Bio. Bree is a rising senior at Ouachita Baptist University in Arkadelphia, Arkansas where she is a double major in Chemistry and Biology. She is the current president of her ACS student chapter and focuses on outreach in rural schools. Bree has completed research with Dr. Sara Hubbard at Ouachita in analytical chemistry. Her research focused on analyzing the amount of Bisphenol-A in women’s athletic wear using fluorescent spectroscopy. She has presented her research at regional and national ACS meetings as well as state-wide conferences. She has won ACS Southwestern Regional Meeting Second Place Oral Presentation Award and Arkansas INBRE First Place Oral Presentation Chemistry Award. Bree is also a supplemental instructor for Organic Chemistry I & II and tutors other subjects. Bree plans to pursue a graduate degree in chemistry, with the long-term goal of entering academia and establishing her own research laboratory.

Sophi Theriault

Mentor: Brian Bachman
Home Institution: California State University

"Identification and Functional Analysis of Enzymes Involved in K-26 Biosynthesis in Astrosporangium hypotensionis"

In this study, we investigated the biosynthetic machinery of the phosphonopeptide K-26, a nanomolar angiotensin converting enzyme inhibitor produced by Astrosporangium hypotensionis. K-26 consists of N-acetylated isoleucine, tyrosine, and the non-proteinogenic amino acid (R)-1-amino-2-(4-hydroxyphenyl)ethylphosphonic acid (AHEP). Bioinformatic analysis of the producing organism’s genome revealed a gene cluster of interest containing three genes of interest. Gene GBKDDPCE_01640 encodes a protein with both AAT_like/HisC and SAM-binding domains, suggesting a role in AHEP formation from tyrosine. Translated genes GBKDDPCE_01637 and GBKDDPCE_01638 share 41% and 47% homology with the genes responsible for encoding AglL and AglC, tRNA synthetase dependent GNAT-family enzymes known for catalyzing amide bond formation in phosphonopeptide biosynthesis. We hypothesize that this region is responsible for K-26 biosynthesis, with ‘01640 employing a novel mechanism of phosphonate bond formation with AHEP biosynthesis. The three enzymes, along with corresponding tRNA synthetases for Ile and Tyr, were heterologously expressed and purified from E. coli BL21(DE3). Biochemical assays monitored by UPLC-HRMS were used to assess ‘01640’s activity in AHEP synthesis. Results are expected to show catalytic function for ‘01640. The tyrosine and isoleucine addition is expected to be mediated by '01637 and ‘01638; however, further studies will determine their substrate specificity and functional redundancy.

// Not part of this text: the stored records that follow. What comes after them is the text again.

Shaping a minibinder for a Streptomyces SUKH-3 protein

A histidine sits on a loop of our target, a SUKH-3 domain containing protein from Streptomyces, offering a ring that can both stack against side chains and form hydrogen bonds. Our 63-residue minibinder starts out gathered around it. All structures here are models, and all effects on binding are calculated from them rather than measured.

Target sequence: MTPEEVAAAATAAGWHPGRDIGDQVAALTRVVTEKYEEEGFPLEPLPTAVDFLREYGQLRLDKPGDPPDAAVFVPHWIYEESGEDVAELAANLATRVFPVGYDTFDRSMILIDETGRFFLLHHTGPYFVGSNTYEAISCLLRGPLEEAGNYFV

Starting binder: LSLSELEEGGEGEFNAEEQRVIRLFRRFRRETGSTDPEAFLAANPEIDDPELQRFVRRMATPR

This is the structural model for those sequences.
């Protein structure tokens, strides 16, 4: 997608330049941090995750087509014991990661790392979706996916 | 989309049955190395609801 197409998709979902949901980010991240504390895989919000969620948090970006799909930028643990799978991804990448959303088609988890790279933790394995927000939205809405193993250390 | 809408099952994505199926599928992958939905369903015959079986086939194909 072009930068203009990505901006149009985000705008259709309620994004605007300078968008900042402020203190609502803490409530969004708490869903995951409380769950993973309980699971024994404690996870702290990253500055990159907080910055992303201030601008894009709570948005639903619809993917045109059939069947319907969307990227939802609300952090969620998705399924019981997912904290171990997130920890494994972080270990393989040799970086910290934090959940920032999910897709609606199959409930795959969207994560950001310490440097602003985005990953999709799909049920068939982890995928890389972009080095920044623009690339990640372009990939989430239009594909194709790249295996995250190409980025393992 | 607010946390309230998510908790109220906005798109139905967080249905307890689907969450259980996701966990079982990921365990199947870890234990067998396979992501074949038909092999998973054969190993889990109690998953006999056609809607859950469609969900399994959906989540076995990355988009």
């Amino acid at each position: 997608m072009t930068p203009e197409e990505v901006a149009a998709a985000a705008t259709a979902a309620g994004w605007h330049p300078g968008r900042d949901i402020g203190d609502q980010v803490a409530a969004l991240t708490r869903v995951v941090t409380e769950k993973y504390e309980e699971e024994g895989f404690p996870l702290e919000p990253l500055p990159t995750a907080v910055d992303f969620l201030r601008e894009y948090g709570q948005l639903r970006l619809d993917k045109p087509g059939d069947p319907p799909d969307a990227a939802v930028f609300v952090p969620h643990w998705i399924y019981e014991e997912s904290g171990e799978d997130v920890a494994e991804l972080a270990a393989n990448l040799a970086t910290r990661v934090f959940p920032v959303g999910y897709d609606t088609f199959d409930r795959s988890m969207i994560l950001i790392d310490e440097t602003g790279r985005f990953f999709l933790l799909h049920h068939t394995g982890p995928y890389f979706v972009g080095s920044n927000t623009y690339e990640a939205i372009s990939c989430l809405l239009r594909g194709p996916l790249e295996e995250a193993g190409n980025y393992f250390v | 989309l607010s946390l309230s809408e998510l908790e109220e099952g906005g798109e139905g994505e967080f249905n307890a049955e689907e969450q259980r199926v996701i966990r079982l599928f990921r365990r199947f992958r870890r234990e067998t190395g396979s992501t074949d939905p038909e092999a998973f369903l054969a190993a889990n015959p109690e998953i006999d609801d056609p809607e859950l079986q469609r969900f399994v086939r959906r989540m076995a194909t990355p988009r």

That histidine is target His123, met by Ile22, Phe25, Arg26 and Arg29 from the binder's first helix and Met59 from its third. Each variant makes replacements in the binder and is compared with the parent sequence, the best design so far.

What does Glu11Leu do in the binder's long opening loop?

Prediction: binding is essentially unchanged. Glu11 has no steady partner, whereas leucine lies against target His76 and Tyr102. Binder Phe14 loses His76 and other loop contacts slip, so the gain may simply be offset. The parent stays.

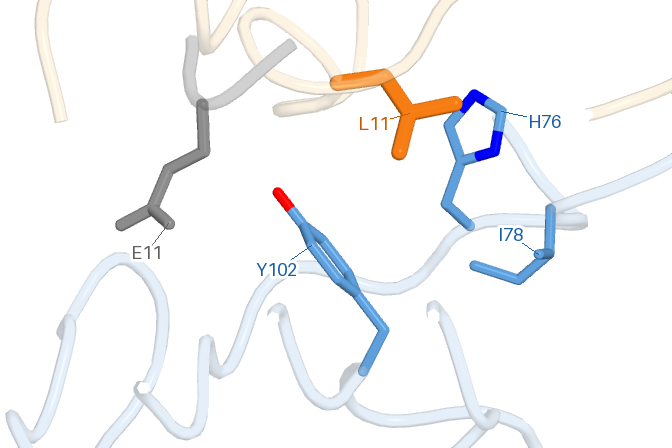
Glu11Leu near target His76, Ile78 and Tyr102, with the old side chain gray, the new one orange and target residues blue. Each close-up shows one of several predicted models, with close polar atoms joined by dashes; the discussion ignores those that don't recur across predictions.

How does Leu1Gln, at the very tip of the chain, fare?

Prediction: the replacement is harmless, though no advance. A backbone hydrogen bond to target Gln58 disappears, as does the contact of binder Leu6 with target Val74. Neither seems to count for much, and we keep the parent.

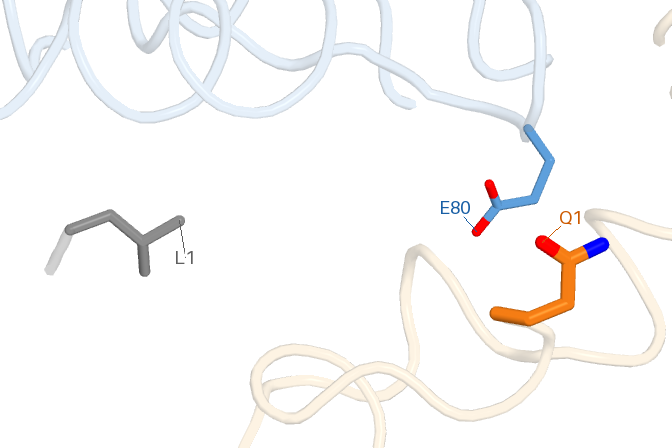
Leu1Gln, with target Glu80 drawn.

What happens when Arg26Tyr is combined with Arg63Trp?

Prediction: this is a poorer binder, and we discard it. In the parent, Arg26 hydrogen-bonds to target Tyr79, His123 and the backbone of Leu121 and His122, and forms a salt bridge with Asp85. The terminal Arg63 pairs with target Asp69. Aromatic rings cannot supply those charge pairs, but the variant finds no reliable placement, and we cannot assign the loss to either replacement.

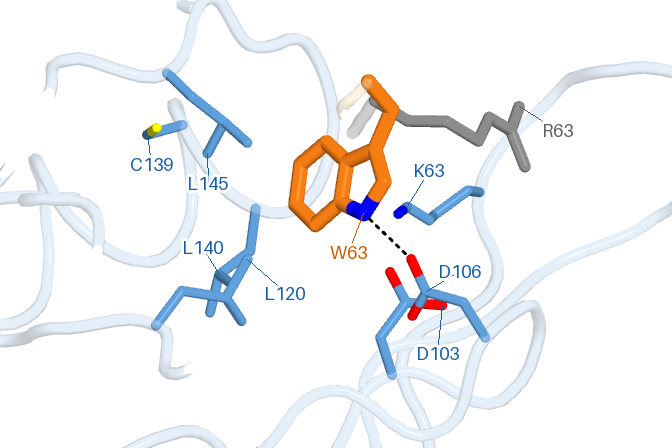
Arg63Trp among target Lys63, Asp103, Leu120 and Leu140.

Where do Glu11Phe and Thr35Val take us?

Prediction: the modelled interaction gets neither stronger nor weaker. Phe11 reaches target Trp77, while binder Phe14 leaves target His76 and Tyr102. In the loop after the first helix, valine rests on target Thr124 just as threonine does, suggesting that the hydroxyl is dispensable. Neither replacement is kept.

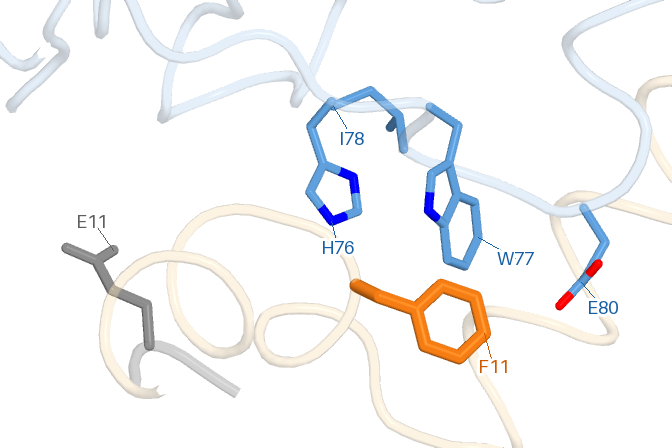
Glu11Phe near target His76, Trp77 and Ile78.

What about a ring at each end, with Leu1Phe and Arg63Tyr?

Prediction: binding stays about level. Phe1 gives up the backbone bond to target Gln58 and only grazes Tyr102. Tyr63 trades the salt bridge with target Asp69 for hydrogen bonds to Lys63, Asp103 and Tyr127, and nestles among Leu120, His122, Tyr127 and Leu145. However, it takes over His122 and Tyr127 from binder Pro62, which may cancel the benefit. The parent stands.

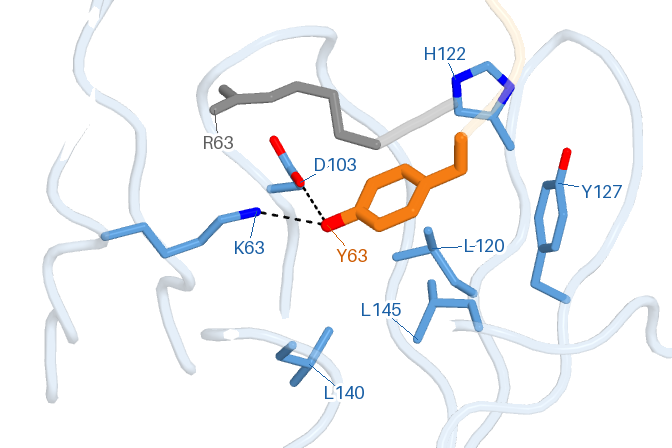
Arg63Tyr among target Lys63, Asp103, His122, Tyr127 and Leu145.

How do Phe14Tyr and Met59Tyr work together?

Bio. Sophi Theriault is a biochemistry student at California State University San Marcos, where she conducts undergraduate research, investigating the synthesis of mimetic enzyme iron-sulfur complexes. She has presented her work at the 2025 Emerging Researcher’s National Conference and the CSUSM CSTEM R&D Day. As a founding  member  of  the  Chemistry  Biochemistry  Academic Association (CBAA) and a lead tutor for the STEM Success Center, she is committed to peer mentorship and scientific community building. Sophi’s academic dedication and leadership reflect her passion for advancing inclusive and collaborative science. She plans to pursue a Ph.D. in chemistry with a focus on natural products, aiming to contribute to a research community that broadens scientific understanding through a faculty role at a research-focused institution.